▶ Required work
Copy each line of the records that contains the word "domain".

++++ Extracted entries

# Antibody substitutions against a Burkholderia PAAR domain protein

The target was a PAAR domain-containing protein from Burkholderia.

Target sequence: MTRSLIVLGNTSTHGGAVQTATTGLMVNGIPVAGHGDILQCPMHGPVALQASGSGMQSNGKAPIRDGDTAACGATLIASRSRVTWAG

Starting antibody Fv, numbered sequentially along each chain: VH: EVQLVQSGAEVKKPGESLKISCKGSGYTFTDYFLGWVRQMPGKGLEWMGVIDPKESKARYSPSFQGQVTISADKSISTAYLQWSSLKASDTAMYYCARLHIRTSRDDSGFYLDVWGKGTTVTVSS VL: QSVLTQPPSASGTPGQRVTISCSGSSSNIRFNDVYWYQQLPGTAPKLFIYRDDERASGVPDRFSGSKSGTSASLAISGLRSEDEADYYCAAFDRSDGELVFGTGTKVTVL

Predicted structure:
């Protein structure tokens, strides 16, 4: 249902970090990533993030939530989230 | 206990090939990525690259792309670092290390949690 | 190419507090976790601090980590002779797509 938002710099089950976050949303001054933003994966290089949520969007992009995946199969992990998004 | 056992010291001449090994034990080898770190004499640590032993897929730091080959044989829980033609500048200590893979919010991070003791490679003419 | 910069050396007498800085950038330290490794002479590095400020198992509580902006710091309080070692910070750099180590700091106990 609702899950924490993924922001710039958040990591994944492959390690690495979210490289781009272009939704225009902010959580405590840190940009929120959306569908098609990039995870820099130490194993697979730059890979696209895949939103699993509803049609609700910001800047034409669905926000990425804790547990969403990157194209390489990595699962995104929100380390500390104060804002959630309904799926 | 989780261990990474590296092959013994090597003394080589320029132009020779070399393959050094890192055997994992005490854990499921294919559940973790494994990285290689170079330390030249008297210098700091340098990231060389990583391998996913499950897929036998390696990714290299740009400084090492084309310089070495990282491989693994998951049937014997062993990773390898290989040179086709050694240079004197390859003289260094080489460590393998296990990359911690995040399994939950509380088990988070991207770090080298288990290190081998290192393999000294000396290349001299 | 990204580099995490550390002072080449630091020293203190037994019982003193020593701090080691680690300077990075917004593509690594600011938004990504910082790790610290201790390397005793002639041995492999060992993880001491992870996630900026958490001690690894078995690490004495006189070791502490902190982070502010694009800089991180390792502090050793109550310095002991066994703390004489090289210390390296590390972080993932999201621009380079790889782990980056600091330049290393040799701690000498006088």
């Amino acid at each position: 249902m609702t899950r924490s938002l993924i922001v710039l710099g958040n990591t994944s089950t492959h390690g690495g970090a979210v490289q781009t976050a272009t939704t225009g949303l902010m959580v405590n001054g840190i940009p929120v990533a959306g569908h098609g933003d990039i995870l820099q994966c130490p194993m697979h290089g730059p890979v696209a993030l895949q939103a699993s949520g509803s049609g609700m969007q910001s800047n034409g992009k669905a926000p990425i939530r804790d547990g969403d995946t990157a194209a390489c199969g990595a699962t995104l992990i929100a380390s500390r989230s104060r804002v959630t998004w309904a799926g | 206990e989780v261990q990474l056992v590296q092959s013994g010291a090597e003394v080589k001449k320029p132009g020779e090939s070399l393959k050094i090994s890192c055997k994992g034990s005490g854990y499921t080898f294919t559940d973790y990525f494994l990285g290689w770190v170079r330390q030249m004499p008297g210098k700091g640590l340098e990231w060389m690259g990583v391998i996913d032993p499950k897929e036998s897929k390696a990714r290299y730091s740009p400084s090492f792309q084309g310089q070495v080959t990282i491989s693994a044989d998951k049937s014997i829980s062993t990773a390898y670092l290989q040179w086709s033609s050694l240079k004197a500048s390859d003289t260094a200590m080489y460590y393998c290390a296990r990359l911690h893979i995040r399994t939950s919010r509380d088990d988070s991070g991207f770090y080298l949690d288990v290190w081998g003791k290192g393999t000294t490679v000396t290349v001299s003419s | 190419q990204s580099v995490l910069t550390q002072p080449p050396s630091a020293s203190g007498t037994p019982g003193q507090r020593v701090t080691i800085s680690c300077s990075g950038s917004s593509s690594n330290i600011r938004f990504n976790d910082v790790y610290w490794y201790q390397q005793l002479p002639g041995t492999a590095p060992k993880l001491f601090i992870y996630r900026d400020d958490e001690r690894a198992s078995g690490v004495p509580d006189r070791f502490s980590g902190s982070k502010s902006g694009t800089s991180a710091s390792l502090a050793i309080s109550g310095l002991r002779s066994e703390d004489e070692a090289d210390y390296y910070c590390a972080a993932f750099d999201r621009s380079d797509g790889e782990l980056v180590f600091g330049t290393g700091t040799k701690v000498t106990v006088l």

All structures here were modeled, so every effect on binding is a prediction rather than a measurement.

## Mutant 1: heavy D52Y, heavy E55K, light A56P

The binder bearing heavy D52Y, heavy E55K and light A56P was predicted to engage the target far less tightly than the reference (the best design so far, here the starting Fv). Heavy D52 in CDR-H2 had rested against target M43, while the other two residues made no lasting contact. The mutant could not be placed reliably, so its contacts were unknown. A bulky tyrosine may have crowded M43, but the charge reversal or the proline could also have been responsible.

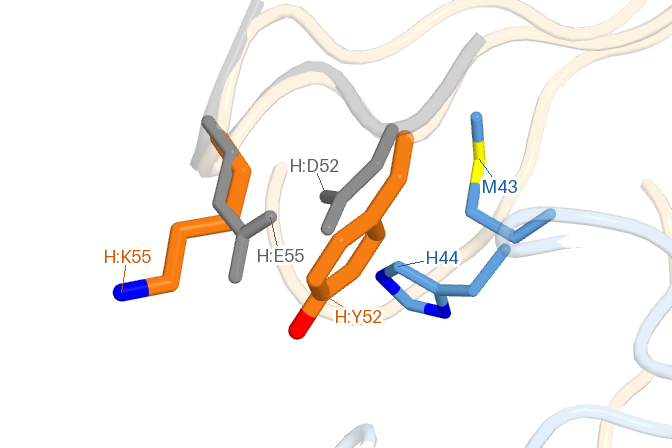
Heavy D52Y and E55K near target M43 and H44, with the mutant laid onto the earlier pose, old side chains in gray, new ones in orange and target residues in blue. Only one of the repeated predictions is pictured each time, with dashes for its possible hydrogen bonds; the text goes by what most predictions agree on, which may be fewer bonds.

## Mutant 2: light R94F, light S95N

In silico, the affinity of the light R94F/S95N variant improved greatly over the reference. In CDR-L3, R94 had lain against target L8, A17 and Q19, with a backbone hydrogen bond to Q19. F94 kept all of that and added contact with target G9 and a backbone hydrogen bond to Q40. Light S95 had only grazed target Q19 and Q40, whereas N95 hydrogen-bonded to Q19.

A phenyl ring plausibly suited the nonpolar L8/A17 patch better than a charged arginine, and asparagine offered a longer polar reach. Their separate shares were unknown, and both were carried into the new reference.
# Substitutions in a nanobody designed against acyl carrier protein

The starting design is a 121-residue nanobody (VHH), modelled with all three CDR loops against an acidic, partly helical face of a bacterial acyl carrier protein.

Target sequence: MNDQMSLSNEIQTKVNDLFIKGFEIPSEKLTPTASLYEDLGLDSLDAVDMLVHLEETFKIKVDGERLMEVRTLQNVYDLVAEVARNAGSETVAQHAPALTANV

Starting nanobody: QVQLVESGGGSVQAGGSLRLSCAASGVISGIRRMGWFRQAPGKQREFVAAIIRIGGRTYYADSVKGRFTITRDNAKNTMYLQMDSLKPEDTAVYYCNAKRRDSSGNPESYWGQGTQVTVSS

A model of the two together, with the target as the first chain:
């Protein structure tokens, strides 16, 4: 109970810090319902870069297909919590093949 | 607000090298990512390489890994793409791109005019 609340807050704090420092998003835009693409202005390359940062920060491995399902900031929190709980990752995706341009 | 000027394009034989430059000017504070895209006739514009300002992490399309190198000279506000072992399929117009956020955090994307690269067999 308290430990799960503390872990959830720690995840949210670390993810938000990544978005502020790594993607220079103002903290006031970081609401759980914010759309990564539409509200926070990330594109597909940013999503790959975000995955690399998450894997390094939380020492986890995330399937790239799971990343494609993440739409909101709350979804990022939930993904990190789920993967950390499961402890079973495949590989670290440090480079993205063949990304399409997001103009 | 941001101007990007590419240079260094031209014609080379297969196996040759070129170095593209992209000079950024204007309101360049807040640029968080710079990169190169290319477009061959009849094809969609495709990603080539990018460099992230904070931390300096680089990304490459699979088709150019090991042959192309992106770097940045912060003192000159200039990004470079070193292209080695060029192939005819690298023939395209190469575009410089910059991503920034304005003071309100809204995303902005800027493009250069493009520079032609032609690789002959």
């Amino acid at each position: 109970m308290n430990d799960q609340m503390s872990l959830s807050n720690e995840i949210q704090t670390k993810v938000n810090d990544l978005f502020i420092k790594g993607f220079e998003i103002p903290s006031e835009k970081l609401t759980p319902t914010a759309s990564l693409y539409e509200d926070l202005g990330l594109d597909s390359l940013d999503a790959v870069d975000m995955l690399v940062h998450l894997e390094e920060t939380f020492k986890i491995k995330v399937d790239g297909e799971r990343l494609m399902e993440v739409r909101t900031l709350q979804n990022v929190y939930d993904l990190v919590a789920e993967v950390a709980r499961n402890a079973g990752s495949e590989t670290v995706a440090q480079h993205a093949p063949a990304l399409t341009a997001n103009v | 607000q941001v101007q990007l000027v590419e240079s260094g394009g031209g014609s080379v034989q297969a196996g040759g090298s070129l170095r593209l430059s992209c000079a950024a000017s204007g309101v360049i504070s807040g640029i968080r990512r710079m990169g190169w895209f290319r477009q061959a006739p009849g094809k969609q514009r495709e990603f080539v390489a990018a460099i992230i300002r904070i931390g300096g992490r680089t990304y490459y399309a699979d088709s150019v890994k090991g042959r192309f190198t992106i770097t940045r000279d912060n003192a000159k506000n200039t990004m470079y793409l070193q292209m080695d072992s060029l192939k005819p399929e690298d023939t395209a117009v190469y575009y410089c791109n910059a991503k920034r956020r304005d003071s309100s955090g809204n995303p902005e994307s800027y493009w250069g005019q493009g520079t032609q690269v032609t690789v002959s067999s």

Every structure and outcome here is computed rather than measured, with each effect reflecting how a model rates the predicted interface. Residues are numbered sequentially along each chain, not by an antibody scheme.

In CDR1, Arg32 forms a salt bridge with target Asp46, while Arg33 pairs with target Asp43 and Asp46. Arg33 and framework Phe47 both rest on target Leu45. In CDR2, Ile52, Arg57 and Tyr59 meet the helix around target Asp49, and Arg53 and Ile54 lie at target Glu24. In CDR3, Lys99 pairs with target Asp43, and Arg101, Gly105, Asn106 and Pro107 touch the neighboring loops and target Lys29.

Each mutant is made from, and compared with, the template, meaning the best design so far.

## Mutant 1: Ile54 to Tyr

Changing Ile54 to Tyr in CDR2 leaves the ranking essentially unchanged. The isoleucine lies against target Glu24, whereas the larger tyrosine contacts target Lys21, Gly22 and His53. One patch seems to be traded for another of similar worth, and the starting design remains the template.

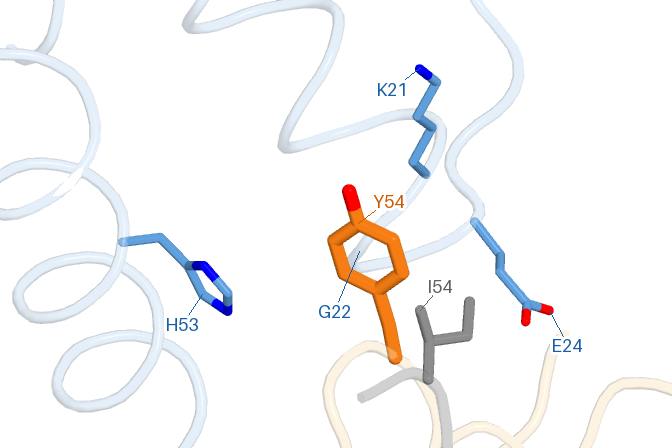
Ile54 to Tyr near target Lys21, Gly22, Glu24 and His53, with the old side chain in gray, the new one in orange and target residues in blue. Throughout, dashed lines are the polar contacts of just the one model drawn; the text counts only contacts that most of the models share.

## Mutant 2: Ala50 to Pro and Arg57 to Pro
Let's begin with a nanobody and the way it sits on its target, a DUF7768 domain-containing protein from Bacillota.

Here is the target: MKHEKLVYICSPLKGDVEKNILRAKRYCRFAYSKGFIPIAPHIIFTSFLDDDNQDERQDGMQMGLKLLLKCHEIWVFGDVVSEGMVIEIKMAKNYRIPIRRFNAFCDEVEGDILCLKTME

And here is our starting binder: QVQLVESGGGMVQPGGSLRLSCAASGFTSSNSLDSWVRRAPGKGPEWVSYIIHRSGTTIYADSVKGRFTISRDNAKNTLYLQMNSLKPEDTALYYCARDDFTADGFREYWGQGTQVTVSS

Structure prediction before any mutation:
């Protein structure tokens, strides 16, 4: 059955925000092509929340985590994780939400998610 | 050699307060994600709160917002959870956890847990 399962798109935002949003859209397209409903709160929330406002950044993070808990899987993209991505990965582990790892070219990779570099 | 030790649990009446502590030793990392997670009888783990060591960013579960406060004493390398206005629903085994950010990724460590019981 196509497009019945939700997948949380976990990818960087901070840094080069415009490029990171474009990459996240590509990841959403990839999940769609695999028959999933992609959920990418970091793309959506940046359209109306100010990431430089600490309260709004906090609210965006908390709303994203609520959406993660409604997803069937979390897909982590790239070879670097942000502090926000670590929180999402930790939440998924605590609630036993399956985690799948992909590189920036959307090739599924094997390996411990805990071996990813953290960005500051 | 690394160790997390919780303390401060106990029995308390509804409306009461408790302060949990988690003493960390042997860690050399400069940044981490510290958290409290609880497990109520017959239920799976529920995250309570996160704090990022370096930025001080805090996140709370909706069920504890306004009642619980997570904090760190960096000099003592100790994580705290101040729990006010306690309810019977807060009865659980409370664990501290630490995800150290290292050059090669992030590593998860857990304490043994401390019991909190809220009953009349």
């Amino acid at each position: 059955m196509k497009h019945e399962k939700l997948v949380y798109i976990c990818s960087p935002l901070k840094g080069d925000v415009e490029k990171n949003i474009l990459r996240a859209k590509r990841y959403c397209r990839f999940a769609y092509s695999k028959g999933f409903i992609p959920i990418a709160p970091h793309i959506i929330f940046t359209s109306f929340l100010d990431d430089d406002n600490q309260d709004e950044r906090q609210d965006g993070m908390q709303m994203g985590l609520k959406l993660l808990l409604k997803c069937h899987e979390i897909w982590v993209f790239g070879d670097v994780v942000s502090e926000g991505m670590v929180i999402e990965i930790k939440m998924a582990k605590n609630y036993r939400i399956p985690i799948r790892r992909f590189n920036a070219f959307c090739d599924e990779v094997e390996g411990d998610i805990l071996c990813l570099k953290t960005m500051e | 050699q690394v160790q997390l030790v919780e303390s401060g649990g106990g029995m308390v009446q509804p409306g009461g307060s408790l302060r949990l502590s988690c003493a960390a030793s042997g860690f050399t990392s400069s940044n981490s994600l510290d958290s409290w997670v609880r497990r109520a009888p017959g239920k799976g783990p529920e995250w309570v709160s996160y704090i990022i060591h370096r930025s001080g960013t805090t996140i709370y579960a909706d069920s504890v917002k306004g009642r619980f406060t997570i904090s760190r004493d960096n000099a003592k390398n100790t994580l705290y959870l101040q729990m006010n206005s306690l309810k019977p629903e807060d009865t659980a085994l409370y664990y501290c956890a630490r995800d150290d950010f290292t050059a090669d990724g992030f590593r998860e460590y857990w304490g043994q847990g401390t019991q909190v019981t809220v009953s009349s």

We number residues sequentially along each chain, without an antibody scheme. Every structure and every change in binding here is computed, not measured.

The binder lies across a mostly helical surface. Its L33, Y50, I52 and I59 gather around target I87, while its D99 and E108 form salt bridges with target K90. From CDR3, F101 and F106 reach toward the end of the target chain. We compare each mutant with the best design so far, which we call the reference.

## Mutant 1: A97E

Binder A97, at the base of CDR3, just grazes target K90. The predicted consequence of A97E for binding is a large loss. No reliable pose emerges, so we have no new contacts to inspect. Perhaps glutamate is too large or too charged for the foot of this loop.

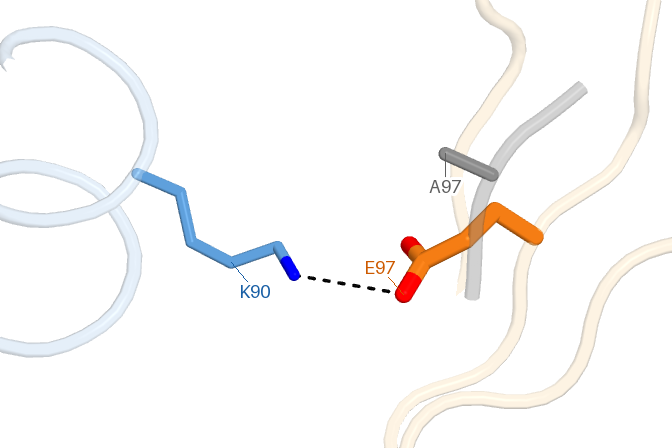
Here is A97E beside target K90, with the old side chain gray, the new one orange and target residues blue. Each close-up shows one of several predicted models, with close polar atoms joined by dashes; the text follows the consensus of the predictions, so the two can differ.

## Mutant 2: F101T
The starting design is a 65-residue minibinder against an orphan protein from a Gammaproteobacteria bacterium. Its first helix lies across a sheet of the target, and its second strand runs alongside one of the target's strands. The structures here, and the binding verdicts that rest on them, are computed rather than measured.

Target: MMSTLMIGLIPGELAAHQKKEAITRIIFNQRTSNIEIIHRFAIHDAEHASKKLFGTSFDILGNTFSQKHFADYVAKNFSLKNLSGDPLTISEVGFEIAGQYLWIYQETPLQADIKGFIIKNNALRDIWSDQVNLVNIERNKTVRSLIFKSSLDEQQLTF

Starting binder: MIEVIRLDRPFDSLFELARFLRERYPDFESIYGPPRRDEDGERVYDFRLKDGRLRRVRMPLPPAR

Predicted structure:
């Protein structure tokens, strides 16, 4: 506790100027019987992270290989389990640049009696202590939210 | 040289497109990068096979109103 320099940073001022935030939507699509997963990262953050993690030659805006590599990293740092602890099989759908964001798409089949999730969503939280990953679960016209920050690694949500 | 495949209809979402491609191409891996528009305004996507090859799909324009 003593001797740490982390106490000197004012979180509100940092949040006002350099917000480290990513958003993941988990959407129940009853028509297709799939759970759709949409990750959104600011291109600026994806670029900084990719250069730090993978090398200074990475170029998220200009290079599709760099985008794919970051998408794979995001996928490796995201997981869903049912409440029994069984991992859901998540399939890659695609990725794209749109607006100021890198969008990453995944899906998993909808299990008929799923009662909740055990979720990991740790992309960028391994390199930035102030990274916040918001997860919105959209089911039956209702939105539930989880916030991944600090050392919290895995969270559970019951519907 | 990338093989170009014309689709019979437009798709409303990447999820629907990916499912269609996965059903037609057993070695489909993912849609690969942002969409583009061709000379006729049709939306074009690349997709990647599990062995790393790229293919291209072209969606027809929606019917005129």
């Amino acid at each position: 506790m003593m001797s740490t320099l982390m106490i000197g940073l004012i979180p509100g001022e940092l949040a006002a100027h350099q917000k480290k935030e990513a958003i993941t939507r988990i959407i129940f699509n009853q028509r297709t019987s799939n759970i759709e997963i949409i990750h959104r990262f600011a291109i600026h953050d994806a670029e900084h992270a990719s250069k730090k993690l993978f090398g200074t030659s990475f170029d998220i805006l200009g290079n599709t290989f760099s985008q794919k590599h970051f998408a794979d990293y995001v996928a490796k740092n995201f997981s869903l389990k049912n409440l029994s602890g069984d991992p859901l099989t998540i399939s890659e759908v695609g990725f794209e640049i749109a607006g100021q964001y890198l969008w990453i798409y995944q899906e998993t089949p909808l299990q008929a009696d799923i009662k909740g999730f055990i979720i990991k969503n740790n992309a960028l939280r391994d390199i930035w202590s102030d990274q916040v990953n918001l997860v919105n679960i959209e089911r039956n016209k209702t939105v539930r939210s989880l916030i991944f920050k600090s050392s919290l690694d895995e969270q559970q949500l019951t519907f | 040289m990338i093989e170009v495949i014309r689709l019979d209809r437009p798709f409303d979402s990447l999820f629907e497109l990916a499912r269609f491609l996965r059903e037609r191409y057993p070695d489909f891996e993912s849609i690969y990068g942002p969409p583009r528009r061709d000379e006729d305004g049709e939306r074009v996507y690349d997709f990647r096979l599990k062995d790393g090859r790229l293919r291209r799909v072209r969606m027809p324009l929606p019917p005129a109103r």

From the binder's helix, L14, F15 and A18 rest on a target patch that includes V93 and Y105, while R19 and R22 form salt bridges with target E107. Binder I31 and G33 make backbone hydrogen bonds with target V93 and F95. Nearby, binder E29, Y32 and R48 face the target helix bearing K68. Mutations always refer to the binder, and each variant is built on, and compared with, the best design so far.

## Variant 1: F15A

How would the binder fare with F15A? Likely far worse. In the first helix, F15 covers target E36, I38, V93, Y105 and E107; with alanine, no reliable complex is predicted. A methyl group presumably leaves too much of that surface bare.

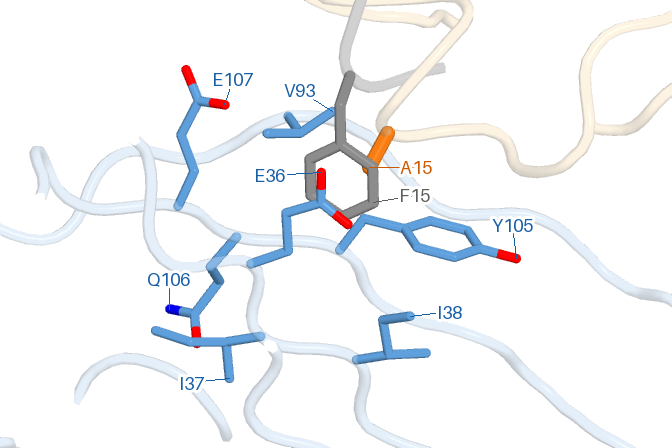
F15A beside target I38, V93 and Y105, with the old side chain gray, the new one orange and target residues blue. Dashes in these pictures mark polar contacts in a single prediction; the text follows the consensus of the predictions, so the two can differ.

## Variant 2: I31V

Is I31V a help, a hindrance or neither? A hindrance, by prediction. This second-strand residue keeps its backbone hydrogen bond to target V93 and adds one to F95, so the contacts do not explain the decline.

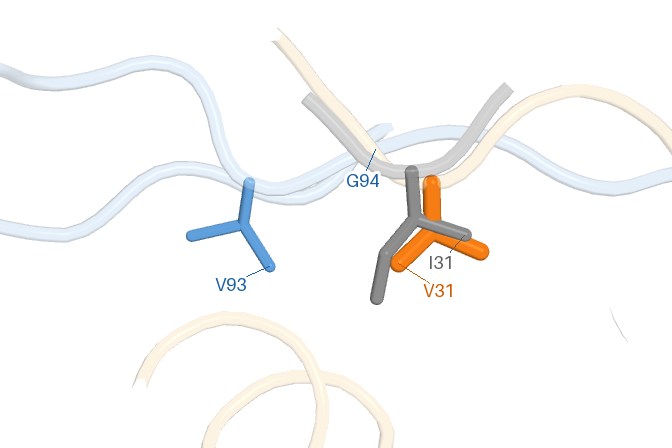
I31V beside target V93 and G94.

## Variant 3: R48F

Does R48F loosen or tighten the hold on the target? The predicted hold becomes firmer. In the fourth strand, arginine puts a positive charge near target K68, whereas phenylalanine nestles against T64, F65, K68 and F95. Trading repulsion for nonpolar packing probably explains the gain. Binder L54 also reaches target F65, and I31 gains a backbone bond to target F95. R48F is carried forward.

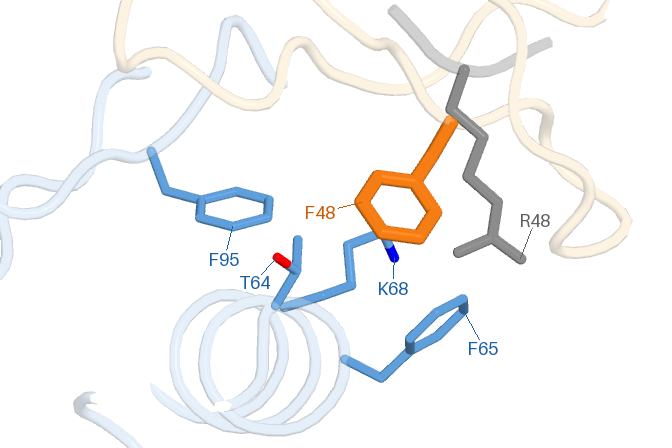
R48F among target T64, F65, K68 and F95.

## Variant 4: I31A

++++++++

▶ Response below
# Antibody substitutions against a Burkholderia PAAR domain protein
The target was a PAAR domain-containing protein from Burkholderia.
Let's begin with a nanobody and the way it sits on its target, a DUF7768 domain-containing protein from Bacillota.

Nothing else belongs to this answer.